ASOIAF Book Club – A Game of Thrones, Chapters 44-58

It’s time once again for the twice-a-month round-up of questions from Mithril Wisdom’s A Song of Ice and Fire book club. We’re approaching the end of Game of Thrones now, the plot’s heating up, and many of the separate stories are really coming together.

So let’s look at the questions for this period and see what kind of answers I can come up with.

JoinTheRealm_sigilJamie: Why do you think Jon Snow goes to such great lengths to protect and help out Sam Tarly?

From what I’ve seen of Jon, he has two very strong personal beliefs: a sense of place, and a sense of justice. He knows where he isn’t allowed to be, he knows where he wants to be, and he can see talent in others. And attached to that, he saw Sam being forced into a place he wasn’t suited for, and by bullies, nd the two things combined into a reaction that was a lot like taking Sam under his wing.

They also had more in common than a first look would account for. They both have been rejected by their families, in one form or another, both felt unwelcome in the places they came from, and both had something to prove. I think that Jon saw a lot of himself in Sam, and there was more than a little bit of vicarious fulfillment going on whenever he helped Sam.

Heather: Ser Jorah Mormont has been by Daenerys as she has grown amongst the Dothraki. We know he has a price on his head by Ned Stark and cannot return home without facing death. Do you think he’s helping Daenerys as part of a new life for himself, or rather he sees her as his ticket back to his homeland?

This one took a lot of thought, because I hadn’t actually paid much attention to Mormont before. He’s unnoteworthy in the way that he’s not a jackass, and so I don’t feel my blood pressure rise when he’s on the page, nor is he a main character, so he kind of fades into the background quite a bit when I’m reading. It’s easy to forget that he’s even still around sometimes.

From what I can remember of him, it seems a lot like he’s helping Daenerys more out of loyalty than anything else. He may have an ulterior motive, but I think it’s secondary to actual loyalty. There are plenty of times where he has done things that he didn’t necessarily need to do if he was just tagging along for the ride, so to speak.

gameofthronesAllison: Why do you think so much emphasis is put on Dany’s dragon eggs in the story so far?
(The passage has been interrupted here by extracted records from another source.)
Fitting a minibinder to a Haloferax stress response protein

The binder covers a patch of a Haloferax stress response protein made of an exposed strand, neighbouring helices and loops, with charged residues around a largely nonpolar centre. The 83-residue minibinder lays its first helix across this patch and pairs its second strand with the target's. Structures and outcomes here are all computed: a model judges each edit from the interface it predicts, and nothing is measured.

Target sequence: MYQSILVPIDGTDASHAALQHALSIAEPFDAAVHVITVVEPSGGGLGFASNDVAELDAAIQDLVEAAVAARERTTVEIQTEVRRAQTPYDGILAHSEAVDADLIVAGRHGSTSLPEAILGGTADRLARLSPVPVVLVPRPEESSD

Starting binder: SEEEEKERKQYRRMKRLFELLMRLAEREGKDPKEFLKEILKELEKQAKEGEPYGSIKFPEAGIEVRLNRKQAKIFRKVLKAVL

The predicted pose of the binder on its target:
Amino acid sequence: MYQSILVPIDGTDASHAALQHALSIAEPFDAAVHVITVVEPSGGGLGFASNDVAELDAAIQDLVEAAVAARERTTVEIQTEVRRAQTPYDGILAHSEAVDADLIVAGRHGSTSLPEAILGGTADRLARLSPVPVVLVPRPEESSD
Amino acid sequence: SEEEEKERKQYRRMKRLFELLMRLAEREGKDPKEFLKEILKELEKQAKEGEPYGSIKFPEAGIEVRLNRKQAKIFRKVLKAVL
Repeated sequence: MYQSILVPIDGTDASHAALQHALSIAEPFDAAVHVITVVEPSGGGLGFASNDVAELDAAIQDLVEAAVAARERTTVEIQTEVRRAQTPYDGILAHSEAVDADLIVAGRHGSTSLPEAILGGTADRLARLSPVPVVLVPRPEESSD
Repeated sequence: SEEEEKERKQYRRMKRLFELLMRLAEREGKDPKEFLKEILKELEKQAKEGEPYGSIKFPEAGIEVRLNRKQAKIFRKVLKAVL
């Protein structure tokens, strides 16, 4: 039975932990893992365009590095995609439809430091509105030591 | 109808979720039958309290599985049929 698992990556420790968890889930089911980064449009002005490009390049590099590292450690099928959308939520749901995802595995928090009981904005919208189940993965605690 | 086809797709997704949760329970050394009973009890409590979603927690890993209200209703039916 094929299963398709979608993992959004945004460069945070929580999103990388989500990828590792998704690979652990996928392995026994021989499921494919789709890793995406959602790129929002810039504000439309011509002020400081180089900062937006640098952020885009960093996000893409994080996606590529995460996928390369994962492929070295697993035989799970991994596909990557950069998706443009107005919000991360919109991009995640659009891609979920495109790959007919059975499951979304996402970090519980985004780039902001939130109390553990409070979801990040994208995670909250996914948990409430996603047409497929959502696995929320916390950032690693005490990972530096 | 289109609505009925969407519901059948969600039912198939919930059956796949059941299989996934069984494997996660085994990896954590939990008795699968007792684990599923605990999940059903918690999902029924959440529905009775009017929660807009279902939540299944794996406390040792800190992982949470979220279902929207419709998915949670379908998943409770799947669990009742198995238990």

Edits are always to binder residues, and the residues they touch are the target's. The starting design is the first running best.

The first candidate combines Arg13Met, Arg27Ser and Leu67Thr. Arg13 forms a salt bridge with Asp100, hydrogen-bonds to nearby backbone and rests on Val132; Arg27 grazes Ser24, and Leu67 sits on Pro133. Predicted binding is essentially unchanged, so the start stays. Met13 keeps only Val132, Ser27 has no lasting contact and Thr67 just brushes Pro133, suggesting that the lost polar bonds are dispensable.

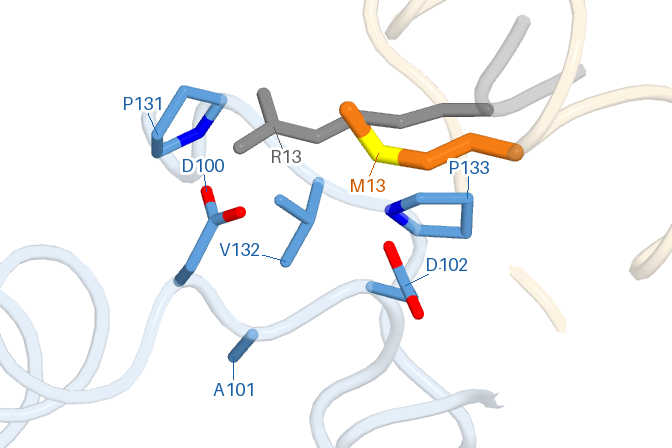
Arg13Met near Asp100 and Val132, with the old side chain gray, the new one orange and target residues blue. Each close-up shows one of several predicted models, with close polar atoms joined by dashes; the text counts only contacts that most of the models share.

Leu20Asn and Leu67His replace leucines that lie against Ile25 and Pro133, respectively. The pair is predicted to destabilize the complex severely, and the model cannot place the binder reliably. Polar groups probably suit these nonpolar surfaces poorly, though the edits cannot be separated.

From Daenerys’s standpoint, I think they’re a symbol for the lost strength that she hopes to find again. But I also think that’s a very personal thing; even she says that they’re only stones and couldn’t understand why anyone would want them, but at the same time, she’s not willing to give them up if she has another choice.

I think, also, that they’re something of a metaphor for herself, now that she’s pregnant. An egg is something that protects the unborn until they can come into the world and live for themselves, which is exactly what she’s doing. And the fact that it’s a dragon’s egg, and there’s all the mentions of her family having the blood of dragons, the metaphor seems pretty clear.

Ria: What do you think of the chapters from Bran’s perspective? Do they more like filler material, a means to see what’s going on where other main characters can’t be, or do you think there’s going to be something more important that he’ll take a central role in?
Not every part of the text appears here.